Mr. Military
So, heard from him yesterday after like a month of nothing.
I know. Shocking right?
I gave in and sent a message that he read but didn’t reply. So I let sit for 2 weeks before messaging yesterday. Though I knew he would reply after that one. 😛
Long story short. Here’s the main part of le message.
He said:
“I felt a little bit awkward after we kissed and didn’t feel comfortable sending messages just in case you were mad at me because of it. I didn’t know how to address it or how I was feeling because I never felt like that before. But I’m happy you aren’t mad or hate me. Also, I’m really happy you are still talking to me.”
So he didn’t know what or how to say any of this within a month. On top of that, in the end he was glad to see I still wanted to even talk to him because he thought I might have hated him.
-.- seriously?
Yep.
Do I hate him? Never. He’s a good guy. Well he seems like it.
First of all, he kissed me. He made each move not me. I just well uh responded.
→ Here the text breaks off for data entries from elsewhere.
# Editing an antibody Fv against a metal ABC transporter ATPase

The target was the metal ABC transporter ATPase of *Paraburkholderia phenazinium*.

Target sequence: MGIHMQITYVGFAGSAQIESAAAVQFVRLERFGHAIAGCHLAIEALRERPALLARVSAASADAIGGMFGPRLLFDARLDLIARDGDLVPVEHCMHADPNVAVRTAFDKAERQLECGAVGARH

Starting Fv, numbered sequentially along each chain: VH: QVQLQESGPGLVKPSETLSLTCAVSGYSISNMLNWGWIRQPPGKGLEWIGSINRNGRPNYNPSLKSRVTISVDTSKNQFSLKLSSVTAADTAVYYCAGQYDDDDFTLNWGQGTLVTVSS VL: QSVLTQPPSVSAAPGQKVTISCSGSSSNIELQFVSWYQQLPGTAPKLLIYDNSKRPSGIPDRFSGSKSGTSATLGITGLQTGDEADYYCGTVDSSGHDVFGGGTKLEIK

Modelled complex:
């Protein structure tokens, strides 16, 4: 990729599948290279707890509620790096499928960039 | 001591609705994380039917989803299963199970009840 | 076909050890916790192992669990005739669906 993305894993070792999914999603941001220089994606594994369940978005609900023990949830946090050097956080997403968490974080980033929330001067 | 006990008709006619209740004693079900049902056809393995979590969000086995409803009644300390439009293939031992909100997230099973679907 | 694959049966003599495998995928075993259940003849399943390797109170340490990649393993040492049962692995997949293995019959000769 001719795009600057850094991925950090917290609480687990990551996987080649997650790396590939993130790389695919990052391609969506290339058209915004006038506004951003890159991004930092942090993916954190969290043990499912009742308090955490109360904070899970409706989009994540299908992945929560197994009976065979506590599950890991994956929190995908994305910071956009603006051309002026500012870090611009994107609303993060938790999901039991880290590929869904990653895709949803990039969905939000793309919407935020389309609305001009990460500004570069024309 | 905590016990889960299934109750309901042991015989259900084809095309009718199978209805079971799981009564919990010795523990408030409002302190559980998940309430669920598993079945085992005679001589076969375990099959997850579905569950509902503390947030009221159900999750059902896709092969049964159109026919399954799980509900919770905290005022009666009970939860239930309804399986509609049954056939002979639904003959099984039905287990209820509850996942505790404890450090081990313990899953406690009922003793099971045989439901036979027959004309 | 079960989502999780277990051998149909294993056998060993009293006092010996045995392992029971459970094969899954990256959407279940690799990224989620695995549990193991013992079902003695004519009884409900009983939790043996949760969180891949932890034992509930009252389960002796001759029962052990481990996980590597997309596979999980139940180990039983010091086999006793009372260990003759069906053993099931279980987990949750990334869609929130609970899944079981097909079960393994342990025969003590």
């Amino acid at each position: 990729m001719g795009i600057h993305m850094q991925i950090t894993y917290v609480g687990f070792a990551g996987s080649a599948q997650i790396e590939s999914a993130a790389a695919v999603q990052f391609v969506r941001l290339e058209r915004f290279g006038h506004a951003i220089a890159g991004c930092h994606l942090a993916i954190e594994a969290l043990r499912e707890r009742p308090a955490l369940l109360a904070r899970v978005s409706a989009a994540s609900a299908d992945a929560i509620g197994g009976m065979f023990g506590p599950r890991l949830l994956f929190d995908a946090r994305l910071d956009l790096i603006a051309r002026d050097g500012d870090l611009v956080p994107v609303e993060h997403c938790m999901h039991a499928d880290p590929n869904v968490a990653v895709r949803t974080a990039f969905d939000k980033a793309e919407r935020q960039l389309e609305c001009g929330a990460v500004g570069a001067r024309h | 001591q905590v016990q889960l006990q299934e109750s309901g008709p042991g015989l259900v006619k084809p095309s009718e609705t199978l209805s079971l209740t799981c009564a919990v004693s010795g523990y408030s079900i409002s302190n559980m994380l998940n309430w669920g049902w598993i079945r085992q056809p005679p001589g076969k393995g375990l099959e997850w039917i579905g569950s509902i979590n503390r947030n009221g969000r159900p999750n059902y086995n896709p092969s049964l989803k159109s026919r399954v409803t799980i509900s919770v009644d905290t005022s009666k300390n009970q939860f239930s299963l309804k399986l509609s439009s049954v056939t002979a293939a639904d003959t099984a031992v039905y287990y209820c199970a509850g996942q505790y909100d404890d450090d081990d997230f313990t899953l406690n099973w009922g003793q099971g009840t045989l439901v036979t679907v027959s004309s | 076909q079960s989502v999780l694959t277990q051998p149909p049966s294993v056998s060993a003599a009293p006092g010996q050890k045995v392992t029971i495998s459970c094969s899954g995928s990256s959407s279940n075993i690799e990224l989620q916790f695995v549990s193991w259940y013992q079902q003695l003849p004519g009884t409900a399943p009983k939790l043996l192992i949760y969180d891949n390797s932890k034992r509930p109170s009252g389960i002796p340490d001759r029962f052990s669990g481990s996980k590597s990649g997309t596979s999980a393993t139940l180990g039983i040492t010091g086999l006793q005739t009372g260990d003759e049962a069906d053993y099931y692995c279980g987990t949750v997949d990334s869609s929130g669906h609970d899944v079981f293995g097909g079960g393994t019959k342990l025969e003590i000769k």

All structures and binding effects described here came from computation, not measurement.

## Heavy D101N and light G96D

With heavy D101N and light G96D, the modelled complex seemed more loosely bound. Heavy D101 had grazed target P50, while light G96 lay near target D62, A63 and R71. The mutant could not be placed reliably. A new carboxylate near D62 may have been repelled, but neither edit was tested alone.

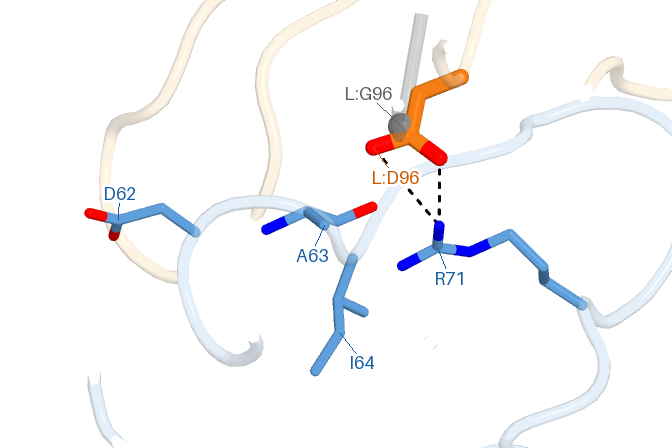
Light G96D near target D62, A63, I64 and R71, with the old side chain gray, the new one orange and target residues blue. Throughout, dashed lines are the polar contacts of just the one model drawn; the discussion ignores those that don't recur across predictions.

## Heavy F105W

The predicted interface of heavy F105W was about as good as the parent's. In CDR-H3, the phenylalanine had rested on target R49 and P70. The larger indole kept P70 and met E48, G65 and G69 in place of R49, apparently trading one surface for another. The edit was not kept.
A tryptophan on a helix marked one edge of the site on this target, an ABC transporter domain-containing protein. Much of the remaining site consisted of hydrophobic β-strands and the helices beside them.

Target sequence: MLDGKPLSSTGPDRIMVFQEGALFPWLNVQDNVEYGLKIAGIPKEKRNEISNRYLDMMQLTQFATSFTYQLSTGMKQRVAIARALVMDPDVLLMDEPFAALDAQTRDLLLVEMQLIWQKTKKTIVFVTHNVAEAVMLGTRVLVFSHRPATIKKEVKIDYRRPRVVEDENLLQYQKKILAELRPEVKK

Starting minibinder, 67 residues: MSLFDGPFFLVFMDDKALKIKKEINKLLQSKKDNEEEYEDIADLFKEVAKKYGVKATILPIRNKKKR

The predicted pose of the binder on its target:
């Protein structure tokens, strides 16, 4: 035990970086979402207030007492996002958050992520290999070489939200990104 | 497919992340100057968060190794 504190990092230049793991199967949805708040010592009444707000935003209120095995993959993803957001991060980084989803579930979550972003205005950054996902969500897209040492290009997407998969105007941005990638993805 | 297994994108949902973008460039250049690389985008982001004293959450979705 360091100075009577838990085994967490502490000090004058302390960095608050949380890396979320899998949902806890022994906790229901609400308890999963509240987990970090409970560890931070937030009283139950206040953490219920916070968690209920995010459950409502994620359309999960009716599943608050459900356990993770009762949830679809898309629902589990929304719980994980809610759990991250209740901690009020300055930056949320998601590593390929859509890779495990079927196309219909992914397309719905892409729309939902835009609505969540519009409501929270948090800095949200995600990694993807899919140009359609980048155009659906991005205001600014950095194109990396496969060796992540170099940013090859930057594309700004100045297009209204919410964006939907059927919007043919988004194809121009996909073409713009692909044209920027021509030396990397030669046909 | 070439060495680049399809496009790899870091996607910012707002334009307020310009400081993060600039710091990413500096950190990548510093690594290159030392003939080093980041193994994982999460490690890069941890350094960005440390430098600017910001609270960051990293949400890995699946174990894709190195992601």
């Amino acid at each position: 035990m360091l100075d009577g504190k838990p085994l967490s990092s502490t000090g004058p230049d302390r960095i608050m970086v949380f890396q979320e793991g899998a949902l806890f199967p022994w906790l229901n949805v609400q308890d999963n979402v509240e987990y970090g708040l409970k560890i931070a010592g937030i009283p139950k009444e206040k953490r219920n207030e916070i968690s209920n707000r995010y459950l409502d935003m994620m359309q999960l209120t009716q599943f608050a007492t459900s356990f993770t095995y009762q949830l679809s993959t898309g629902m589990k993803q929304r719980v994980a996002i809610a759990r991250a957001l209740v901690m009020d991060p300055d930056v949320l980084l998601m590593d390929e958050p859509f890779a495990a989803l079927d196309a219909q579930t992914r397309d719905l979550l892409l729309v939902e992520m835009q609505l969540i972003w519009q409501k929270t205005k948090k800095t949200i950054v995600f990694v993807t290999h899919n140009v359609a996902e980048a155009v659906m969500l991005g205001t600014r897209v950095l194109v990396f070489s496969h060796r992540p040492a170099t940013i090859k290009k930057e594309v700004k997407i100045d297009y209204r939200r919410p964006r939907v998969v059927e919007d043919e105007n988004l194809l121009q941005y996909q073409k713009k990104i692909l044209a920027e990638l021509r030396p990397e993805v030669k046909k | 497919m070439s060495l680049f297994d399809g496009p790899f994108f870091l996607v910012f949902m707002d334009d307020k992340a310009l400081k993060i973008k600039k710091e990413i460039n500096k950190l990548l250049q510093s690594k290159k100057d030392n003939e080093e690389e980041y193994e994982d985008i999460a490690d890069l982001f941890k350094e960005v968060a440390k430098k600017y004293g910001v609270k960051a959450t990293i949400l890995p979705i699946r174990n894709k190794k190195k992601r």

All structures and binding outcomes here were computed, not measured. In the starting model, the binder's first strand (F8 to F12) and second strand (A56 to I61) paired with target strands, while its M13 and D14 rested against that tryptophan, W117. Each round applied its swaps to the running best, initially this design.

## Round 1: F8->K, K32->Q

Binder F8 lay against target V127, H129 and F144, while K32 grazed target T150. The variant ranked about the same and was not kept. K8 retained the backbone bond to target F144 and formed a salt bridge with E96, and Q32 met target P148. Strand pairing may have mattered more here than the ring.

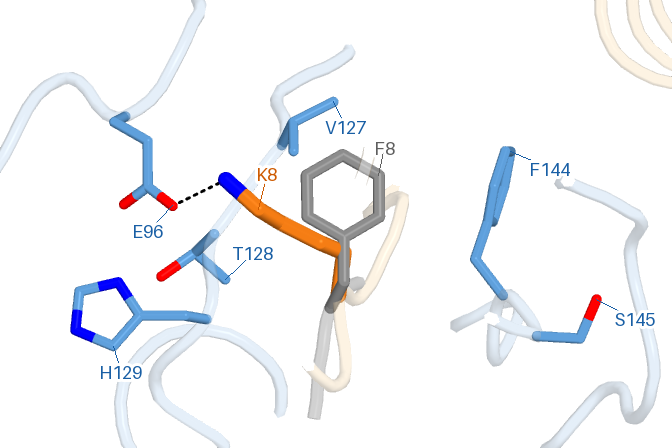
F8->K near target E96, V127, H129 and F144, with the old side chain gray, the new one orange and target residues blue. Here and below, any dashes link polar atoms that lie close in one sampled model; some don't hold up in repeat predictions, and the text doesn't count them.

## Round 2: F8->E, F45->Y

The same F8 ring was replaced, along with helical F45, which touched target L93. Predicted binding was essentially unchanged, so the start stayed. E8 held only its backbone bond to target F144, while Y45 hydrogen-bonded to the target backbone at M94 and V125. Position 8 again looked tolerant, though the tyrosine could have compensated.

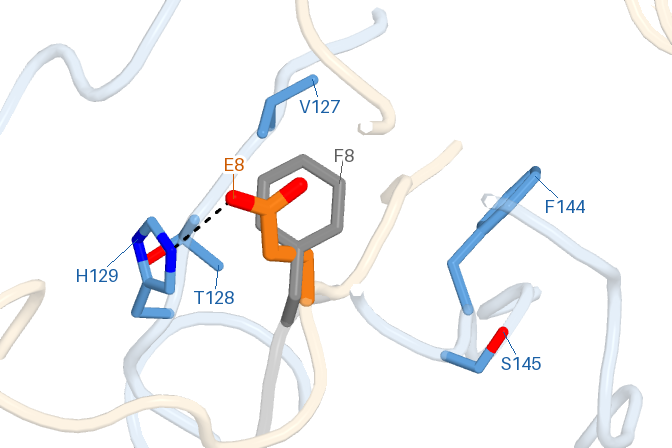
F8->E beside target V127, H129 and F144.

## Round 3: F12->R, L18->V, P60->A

It’s that 2nd one I think that got him. Because well it was more than a simple peck. He even said sorry right afterwards. Which of course is something I’m going to remember and I knew there had to be a reason behind it. I mean he ripped the thing under my tongue and I was bleeding. Like…that’s horrible.
Second, guys never make it to actually kissing me, he’s the first here. I’m kind of eh about how quickly he got through my personal barriers. I normally have my guard up strong yet with him…I don’t know. I’m not even really nervous around him like I thought I would be. It’s kind of odd for me. Heck if anything I should be the one feeling awkward and not wanting to talk to him. I was the one with a puddle of blood in my mouth.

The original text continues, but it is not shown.